佐伯先生が毎回このコラムで書かれる内容は、私にはほとんど「正論」に思われるのに、
どうして「異論」なのか、ずっと違和感を抱いていましたが、次の記述を読んでようやく納得した次第です。
『仮に、今日の思想や政治的立場を大きく「進歩派」と「保守派」に分ければ、
私は自分自身を「保守」の側に位置付けてきた。そして、4年前に本紙オピニオン面の編集部は、
それを承知で、「むしろ積極的に保守的な立場で書いてもらいたい」と依頼をしてきた。
「異論のススメ」というタイトルも、「進歩派」の代表紙である朝日に
「保守的な構え」で書くという意味あいである。』
はぃ‥、それはそれとして、今回も佐伯先生らしい示唆に富むコラムで、とても勉強になりました。
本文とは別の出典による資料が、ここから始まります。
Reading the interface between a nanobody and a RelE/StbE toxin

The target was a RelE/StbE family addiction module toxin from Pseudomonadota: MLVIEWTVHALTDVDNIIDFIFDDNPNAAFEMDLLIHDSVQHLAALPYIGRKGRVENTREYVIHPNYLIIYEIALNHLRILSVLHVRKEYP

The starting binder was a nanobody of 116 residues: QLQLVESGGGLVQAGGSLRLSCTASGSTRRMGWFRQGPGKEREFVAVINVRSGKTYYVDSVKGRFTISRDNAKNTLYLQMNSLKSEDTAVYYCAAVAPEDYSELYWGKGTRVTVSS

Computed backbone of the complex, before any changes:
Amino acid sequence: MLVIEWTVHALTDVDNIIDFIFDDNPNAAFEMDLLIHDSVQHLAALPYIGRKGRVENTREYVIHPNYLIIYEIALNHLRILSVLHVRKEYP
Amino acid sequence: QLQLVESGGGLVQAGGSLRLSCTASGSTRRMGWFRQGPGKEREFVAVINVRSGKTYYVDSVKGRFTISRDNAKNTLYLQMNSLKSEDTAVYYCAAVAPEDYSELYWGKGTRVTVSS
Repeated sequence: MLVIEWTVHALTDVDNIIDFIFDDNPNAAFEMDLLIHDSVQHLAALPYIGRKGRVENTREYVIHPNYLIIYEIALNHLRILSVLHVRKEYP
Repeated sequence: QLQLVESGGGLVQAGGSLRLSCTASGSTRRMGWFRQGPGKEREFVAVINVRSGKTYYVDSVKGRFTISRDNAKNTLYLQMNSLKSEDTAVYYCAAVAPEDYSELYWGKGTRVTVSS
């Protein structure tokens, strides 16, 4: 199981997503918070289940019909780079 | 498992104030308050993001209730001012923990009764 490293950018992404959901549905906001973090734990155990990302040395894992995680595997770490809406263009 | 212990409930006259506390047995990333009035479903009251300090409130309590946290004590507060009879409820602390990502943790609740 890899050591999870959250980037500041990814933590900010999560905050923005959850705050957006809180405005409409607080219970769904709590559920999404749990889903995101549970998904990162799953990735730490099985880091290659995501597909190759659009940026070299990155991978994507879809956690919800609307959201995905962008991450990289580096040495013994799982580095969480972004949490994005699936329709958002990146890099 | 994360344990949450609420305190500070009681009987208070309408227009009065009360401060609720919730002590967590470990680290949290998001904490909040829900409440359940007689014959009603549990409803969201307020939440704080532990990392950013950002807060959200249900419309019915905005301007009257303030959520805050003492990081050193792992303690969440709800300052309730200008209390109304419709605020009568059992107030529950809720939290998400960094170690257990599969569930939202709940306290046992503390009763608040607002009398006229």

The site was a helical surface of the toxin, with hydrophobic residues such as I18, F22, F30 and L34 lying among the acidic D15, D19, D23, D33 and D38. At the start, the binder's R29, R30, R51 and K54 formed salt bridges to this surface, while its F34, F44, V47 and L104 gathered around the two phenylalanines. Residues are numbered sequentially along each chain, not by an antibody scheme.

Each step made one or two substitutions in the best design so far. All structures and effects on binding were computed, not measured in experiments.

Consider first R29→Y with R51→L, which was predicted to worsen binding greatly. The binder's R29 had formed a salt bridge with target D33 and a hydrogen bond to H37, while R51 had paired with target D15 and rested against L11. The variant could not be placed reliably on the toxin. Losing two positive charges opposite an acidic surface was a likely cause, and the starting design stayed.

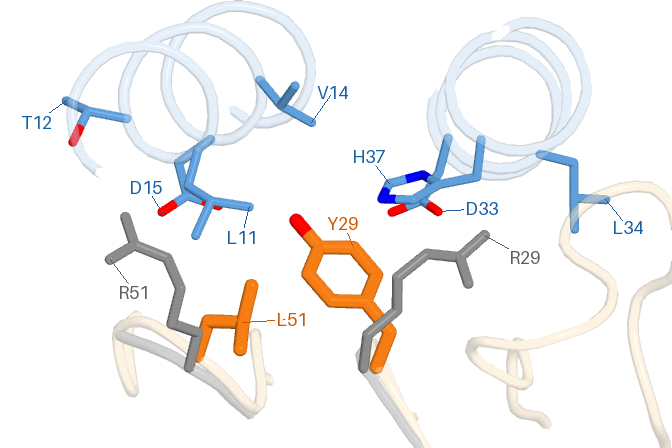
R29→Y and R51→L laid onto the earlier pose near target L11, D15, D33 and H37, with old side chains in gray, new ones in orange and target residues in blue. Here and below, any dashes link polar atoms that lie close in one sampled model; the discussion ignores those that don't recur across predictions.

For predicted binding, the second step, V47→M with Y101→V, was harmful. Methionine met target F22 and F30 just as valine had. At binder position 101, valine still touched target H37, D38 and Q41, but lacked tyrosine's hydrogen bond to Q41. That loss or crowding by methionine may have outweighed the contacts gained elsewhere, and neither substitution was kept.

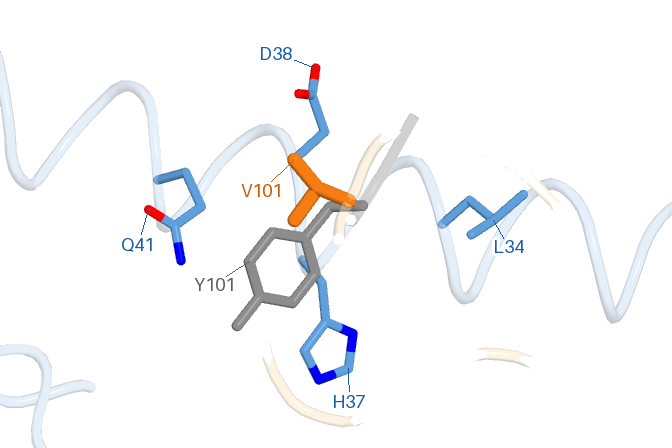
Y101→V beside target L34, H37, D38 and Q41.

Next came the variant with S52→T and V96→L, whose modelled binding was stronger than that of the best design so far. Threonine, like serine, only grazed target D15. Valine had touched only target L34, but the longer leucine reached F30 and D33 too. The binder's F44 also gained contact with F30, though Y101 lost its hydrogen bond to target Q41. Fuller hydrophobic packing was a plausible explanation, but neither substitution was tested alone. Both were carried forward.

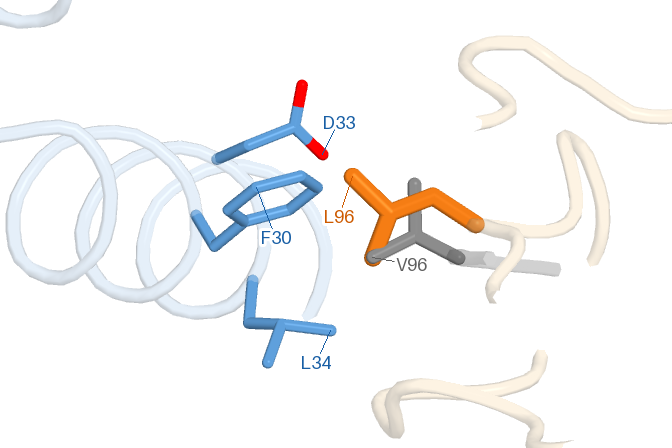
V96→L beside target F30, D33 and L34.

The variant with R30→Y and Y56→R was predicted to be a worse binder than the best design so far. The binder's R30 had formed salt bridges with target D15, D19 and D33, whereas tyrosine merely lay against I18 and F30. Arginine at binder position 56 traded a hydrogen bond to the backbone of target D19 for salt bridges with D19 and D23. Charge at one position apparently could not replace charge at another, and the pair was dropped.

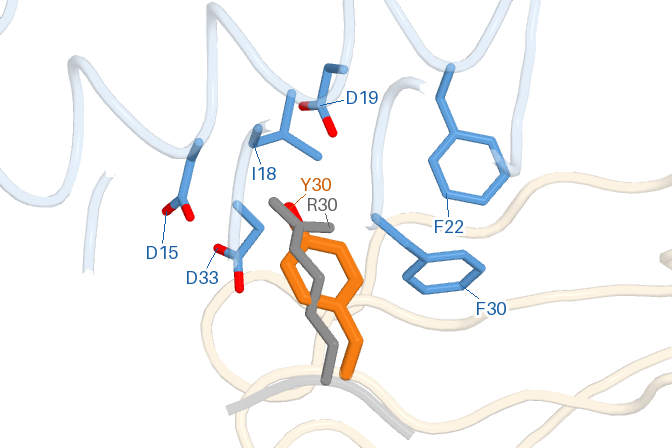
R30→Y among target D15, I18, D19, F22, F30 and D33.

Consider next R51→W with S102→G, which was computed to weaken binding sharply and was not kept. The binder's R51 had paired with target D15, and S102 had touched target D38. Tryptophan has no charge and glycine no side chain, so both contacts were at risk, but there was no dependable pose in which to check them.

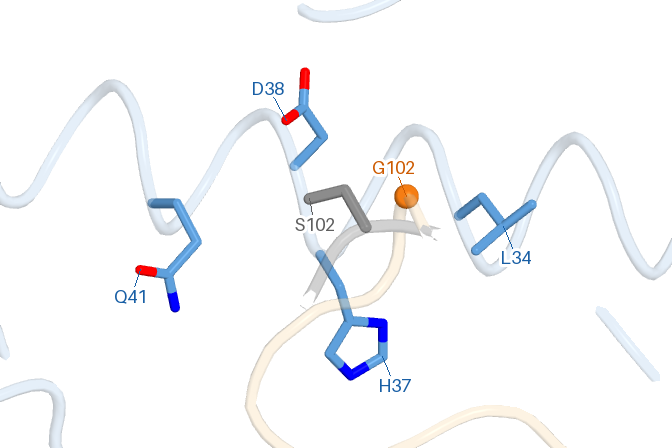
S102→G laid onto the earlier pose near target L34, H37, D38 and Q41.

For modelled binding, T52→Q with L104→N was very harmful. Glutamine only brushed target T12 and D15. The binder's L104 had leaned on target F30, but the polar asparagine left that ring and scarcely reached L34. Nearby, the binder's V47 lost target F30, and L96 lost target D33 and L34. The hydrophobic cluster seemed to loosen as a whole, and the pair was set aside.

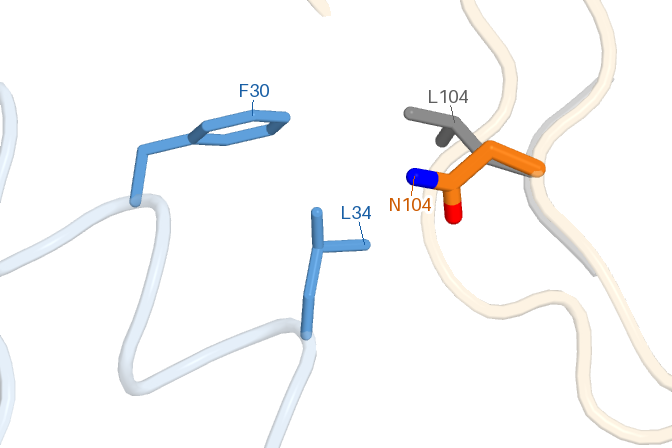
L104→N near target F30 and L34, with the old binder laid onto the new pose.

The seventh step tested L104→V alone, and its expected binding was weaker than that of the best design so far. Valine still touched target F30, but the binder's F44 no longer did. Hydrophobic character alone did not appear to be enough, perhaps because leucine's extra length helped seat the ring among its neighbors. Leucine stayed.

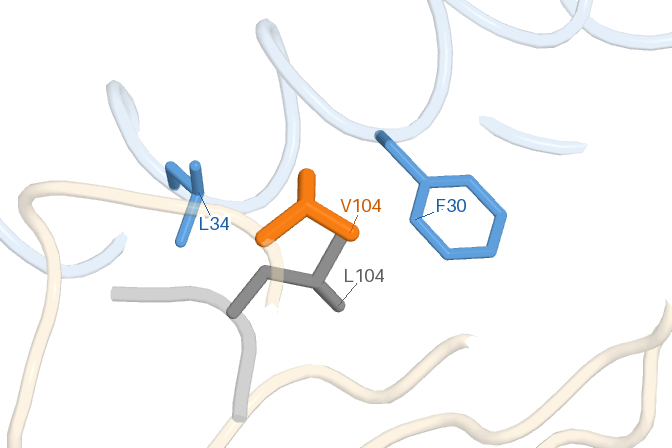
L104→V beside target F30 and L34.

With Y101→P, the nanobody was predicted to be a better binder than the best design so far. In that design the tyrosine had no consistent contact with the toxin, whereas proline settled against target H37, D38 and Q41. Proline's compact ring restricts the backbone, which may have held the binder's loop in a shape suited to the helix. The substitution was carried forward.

その全文をこの日記に書き残しておきたいのですが、そういうわけにもいかないので、
コラムの最後の部分だけ引用させていただきます。
『グローバリズムとイノベーションが一気に加速し、人々の自由は拡大し、カネもモノもあふれるなかで、
人々が生きにくさを感じるのも当然だろう。
自然に寄りかかれた価値や道徳観の崩壊、家族や地域や信用できる仲間集団の衰退、
数値化できない人格的なものや教養的なものへの信頼の失墜、
言論の自由の真っただ中でのPC(ポリティカル・コレクトネス=政治的正しさ)的正義による言論圧迫、
それに対抗するかのような言いたい放題のSNS。
「バベルの塔」に似せて言えば、神が人々に自由(好きな言葉をしゃべる自由)を与えた結果、
言葉はもはや通じず(共通の規律や規範がなくなり)、バベルの塔はそのまま放置された、
とでも言いたくなる。
そして、あげくのはてが、もはや真実などという基準が通用しないフェイクの横行である。
そうなれば逆にまた、客観的な数値やエビデンスやPC的正義がことさらに持ち出される。
それはともに、政治に対する、他の国家や民族に対する、組織に対する、仲間に対する信頼を失墜させて、
社会のなかに渦巻く不信感を増幅させるだろう。
それが今日の姿だとすれば、「進歩派」であれ、「保守派」であれ、
問題にすべきはこの種の「現代文明の状況」そのものではなかろうか。』
う~む、なるほど‥‥。「バベルの塔はそのまま放置された」ですか‥‥。
イデオロギーというより、「現代文明の状況」そのものが問題なのですね‥‥。
それにしても、現代を生きる私たちの「文明」は、正しい方向に向かっているのでしょうか‥‥?
『我々はどこから来たのか 我々は何者か 我々はどこへ行くのか』という言葉が脳裏をよぎりました。